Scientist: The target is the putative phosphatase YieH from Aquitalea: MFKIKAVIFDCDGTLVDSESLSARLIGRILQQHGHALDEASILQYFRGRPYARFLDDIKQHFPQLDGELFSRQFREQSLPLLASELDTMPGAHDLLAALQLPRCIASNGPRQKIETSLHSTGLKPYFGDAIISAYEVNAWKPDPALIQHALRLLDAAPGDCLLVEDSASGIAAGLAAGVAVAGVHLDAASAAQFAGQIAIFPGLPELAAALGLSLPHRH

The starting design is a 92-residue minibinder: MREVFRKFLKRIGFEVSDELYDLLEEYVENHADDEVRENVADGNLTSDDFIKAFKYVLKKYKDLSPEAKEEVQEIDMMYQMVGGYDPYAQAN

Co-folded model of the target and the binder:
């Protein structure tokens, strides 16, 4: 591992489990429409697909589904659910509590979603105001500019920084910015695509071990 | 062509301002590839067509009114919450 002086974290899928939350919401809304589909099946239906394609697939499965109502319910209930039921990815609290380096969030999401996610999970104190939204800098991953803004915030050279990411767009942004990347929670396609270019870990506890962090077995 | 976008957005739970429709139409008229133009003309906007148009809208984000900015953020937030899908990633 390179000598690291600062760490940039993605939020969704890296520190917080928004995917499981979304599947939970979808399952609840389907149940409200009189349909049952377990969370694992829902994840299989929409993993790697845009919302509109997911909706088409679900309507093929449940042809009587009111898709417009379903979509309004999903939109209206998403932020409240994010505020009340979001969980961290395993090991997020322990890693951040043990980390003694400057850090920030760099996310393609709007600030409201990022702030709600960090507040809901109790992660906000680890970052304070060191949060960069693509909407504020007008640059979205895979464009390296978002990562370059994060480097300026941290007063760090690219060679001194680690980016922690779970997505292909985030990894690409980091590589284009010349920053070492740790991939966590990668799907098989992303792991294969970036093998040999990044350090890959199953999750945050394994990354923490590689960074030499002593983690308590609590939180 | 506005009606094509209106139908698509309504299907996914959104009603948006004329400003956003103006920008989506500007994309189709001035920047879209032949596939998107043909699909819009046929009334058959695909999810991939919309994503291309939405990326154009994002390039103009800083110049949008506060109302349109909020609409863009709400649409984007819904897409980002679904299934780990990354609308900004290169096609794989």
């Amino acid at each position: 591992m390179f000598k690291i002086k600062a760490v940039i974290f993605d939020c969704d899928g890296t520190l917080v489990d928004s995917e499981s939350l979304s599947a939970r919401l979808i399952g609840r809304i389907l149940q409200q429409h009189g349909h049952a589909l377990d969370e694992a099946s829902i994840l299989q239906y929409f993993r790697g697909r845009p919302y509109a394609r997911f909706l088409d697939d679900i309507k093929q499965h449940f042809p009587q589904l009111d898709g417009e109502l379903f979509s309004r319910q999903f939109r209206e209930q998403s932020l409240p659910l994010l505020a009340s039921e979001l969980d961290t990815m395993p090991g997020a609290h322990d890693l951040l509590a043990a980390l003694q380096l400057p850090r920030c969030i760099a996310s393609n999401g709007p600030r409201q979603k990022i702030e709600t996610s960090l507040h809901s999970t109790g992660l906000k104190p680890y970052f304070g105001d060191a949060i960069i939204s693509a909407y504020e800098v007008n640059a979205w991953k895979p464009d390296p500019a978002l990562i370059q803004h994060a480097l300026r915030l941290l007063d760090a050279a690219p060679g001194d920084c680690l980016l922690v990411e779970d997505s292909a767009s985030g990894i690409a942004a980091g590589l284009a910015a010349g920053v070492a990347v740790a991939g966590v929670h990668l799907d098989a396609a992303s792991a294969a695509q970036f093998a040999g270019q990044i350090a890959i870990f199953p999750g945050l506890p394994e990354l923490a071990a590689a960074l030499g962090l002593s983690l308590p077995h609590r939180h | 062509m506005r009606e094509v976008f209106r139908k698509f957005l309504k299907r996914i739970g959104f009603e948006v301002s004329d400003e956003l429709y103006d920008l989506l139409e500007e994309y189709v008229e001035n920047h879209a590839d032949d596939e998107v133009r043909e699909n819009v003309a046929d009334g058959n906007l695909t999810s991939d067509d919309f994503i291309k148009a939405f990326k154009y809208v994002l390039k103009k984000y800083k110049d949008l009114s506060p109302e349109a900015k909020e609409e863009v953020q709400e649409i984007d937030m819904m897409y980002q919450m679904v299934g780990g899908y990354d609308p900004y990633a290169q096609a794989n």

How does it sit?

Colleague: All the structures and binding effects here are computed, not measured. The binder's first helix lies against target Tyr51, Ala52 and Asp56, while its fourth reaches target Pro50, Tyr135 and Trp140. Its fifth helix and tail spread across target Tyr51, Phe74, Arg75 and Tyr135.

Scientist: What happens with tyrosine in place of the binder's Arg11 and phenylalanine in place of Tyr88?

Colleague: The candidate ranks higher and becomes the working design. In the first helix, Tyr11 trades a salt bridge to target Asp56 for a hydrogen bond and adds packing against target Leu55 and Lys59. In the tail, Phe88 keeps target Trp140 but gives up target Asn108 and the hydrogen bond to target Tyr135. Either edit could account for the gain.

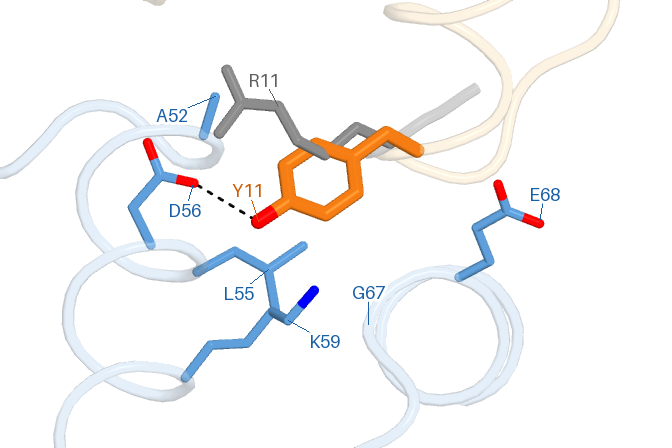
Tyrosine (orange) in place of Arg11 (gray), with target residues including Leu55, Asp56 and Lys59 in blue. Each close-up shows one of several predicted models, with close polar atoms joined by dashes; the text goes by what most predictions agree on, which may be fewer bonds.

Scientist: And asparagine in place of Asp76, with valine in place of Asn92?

==

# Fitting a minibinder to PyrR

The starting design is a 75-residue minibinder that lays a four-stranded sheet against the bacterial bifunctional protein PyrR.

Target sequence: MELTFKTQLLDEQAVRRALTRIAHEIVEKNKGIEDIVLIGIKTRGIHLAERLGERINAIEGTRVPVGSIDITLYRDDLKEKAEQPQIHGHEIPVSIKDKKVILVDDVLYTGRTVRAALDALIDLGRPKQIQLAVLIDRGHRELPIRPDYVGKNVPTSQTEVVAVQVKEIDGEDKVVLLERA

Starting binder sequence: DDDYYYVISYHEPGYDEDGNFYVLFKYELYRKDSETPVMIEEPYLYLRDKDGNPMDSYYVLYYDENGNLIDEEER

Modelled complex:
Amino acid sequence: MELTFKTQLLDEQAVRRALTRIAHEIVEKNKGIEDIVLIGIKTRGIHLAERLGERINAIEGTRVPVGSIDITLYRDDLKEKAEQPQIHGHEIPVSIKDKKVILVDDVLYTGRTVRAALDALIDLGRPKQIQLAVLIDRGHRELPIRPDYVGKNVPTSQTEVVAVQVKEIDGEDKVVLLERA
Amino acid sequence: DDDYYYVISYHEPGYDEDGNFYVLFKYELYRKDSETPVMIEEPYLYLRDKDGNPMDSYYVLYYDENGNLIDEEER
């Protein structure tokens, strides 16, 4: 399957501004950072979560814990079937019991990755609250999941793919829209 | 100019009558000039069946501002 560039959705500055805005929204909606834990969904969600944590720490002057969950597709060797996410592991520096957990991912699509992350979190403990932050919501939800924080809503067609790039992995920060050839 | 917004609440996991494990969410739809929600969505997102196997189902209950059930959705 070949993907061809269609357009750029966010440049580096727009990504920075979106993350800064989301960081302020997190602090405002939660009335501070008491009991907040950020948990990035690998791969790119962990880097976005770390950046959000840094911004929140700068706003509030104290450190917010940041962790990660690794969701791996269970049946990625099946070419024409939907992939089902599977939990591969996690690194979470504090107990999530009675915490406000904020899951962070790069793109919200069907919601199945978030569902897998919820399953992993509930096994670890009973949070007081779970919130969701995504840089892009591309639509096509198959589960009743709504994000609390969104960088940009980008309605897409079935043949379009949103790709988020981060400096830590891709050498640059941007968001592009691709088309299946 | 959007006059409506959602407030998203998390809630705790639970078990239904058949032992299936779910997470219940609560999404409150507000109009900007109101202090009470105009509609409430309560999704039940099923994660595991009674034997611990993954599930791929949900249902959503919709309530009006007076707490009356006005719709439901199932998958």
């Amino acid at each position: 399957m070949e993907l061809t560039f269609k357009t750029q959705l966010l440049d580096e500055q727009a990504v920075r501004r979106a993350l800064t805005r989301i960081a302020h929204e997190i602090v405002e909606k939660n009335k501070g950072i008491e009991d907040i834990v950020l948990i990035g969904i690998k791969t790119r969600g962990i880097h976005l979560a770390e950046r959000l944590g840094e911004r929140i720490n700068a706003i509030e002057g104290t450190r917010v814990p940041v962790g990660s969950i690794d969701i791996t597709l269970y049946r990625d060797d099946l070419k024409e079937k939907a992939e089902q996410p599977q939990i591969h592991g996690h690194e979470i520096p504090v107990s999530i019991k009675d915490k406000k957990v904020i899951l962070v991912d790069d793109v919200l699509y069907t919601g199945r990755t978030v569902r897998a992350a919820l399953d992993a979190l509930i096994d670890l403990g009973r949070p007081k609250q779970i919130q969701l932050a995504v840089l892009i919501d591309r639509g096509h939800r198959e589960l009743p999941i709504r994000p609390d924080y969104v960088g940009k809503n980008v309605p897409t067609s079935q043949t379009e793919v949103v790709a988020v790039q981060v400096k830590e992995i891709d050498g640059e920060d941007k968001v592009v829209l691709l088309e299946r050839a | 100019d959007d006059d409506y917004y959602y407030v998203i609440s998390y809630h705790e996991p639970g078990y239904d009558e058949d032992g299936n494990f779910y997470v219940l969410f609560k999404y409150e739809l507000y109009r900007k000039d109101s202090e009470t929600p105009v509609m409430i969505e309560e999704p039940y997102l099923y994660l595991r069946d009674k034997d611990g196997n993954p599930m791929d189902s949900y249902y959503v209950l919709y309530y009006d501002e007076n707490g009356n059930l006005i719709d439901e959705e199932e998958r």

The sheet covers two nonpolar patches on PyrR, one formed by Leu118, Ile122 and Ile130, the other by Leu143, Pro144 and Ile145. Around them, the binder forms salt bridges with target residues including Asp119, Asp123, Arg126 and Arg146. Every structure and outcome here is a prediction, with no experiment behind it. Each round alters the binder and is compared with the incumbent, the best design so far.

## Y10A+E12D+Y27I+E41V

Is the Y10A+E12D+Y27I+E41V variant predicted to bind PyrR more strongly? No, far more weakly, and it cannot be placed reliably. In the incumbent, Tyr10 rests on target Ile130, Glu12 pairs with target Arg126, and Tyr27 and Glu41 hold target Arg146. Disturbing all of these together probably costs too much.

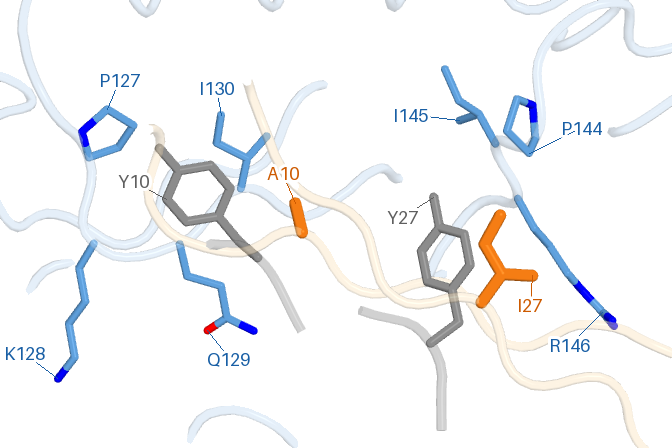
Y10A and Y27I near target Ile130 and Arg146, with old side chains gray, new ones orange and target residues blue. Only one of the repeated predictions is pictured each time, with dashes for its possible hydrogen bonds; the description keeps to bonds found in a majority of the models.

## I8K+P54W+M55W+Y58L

==

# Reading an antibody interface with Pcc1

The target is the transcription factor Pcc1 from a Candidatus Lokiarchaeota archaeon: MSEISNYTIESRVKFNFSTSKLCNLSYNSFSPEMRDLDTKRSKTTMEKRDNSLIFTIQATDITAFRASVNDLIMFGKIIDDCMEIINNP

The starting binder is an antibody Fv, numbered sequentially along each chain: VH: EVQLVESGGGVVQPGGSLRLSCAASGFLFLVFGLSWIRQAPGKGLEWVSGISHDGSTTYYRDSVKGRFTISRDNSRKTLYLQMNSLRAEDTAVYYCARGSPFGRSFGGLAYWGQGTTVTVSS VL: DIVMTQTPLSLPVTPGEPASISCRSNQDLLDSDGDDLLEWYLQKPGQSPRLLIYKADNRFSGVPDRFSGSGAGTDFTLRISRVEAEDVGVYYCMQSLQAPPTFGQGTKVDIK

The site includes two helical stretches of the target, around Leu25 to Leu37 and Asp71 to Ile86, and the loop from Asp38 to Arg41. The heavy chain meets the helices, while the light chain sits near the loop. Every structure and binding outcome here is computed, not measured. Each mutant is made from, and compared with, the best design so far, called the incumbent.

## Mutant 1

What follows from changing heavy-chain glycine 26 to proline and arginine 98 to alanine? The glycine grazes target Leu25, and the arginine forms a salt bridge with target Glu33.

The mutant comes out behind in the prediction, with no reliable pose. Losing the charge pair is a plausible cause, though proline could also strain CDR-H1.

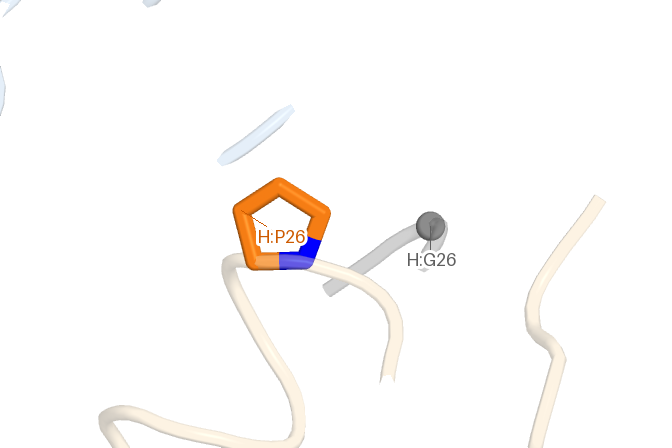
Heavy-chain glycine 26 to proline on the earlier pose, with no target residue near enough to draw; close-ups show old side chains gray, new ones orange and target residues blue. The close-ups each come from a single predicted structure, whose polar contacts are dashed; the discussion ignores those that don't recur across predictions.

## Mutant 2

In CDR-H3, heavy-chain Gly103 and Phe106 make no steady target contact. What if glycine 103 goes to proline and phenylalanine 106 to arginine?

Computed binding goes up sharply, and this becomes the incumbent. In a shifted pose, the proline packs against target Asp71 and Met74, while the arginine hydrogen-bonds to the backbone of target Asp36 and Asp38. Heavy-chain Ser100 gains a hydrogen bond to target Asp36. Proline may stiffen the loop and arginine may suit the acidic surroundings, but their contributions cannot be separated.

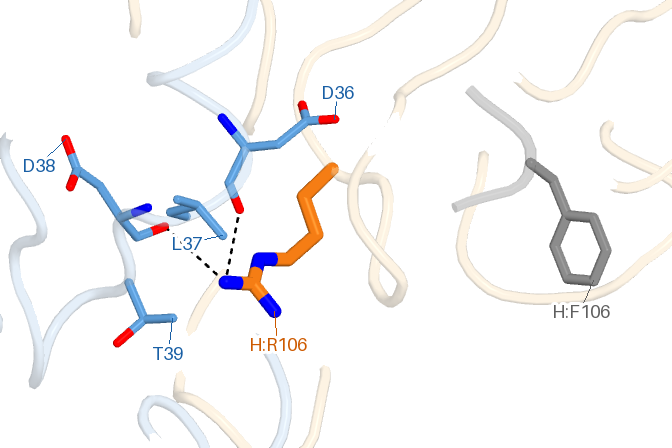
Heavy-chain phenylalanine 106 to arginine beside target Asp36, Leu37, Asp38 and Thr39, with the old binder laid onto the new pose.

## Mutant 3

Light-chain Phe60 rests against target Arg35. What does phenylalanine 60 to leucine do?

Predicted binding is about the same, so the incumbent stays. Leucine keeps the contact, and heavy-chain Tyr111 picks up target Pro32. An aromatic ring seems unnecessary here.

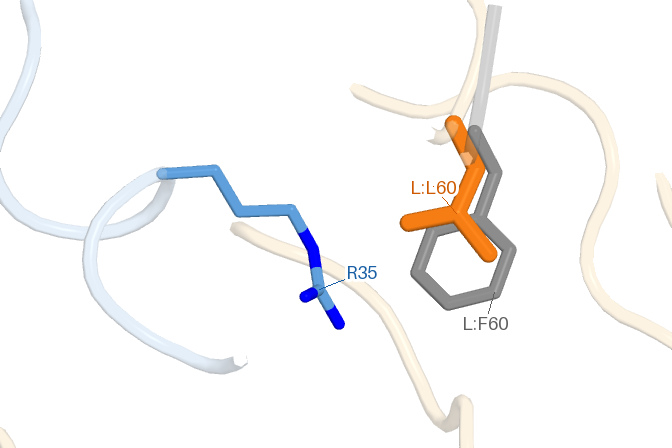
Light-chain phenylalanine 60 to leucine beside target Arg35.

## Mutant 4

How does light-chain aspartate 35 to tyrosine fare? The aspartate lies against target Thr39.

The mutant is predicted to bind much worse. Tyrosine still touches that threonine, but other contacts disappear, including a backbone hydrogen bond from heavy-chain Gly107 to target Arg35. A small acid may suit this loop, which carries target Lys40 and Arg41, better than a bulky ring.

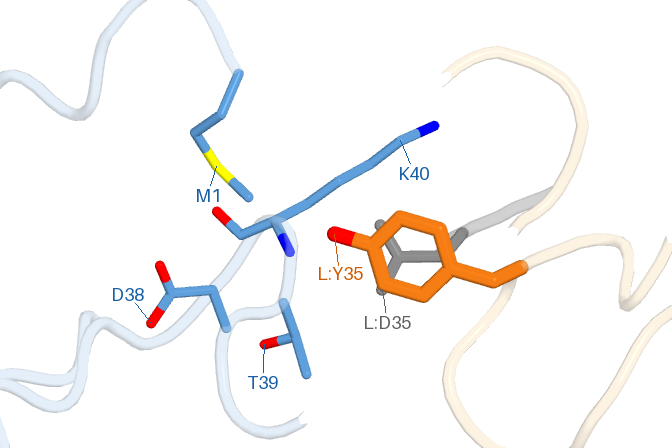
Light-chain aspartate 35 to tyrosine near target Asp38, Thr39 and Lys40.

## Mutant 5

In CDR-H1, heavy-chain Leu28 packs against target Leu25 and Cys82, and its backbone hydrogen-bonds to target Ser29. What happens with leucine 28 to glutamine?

• _Brief_
Each line above that falls between the line with "Heavy-chain phenylalanine 106" and the line with "In CDR-H1, heavy-chain" should be printed exactly, together with those two lines, but the pictures should not.

• _Answer for the task_
Heavy-chain phenylalanine 106 to arginine beside target Asp36, Leu37, Asp38 and Thr39, with the old binder laid onto the new pose.

## Mutant 3

Light-chain Phe60 rests against target Arg35. What does phenylalanine 60 to leucine do?

Predicted binding is about the same, so the incumbent stays. Leucine keeps the contact, and heavy-chain Tyr111 picks up target Pro32. An aromatic ring seems unnecessary here.

Light-chain phenylalanine 60 to leucine beside target Arg35.

## Mutant 4

How does light-chain aspartate 35 to tyrosine fare? The aspartate lies against target Thr39.

The mutant is predicted to bind much worse. Tyrosine still touches that threonine, but other contacts disappear, including a backbone hydrogen bond from heavy-chain Gly107 to target Arg35. A small acid may suit this loop, which carries target Lys40 and Arg41, better than a bulky ring.

Light-chain aspartate 35 to tyrosine near target Asp38, Thr39 and Lys40.

## Mutant 5

In CDR-H1, heavy-chain Leu28 packs against target Leu25 and Cys82, and its backbone hydrogen-bonds to target Ser29. What happens with leucine 28 to glutamine?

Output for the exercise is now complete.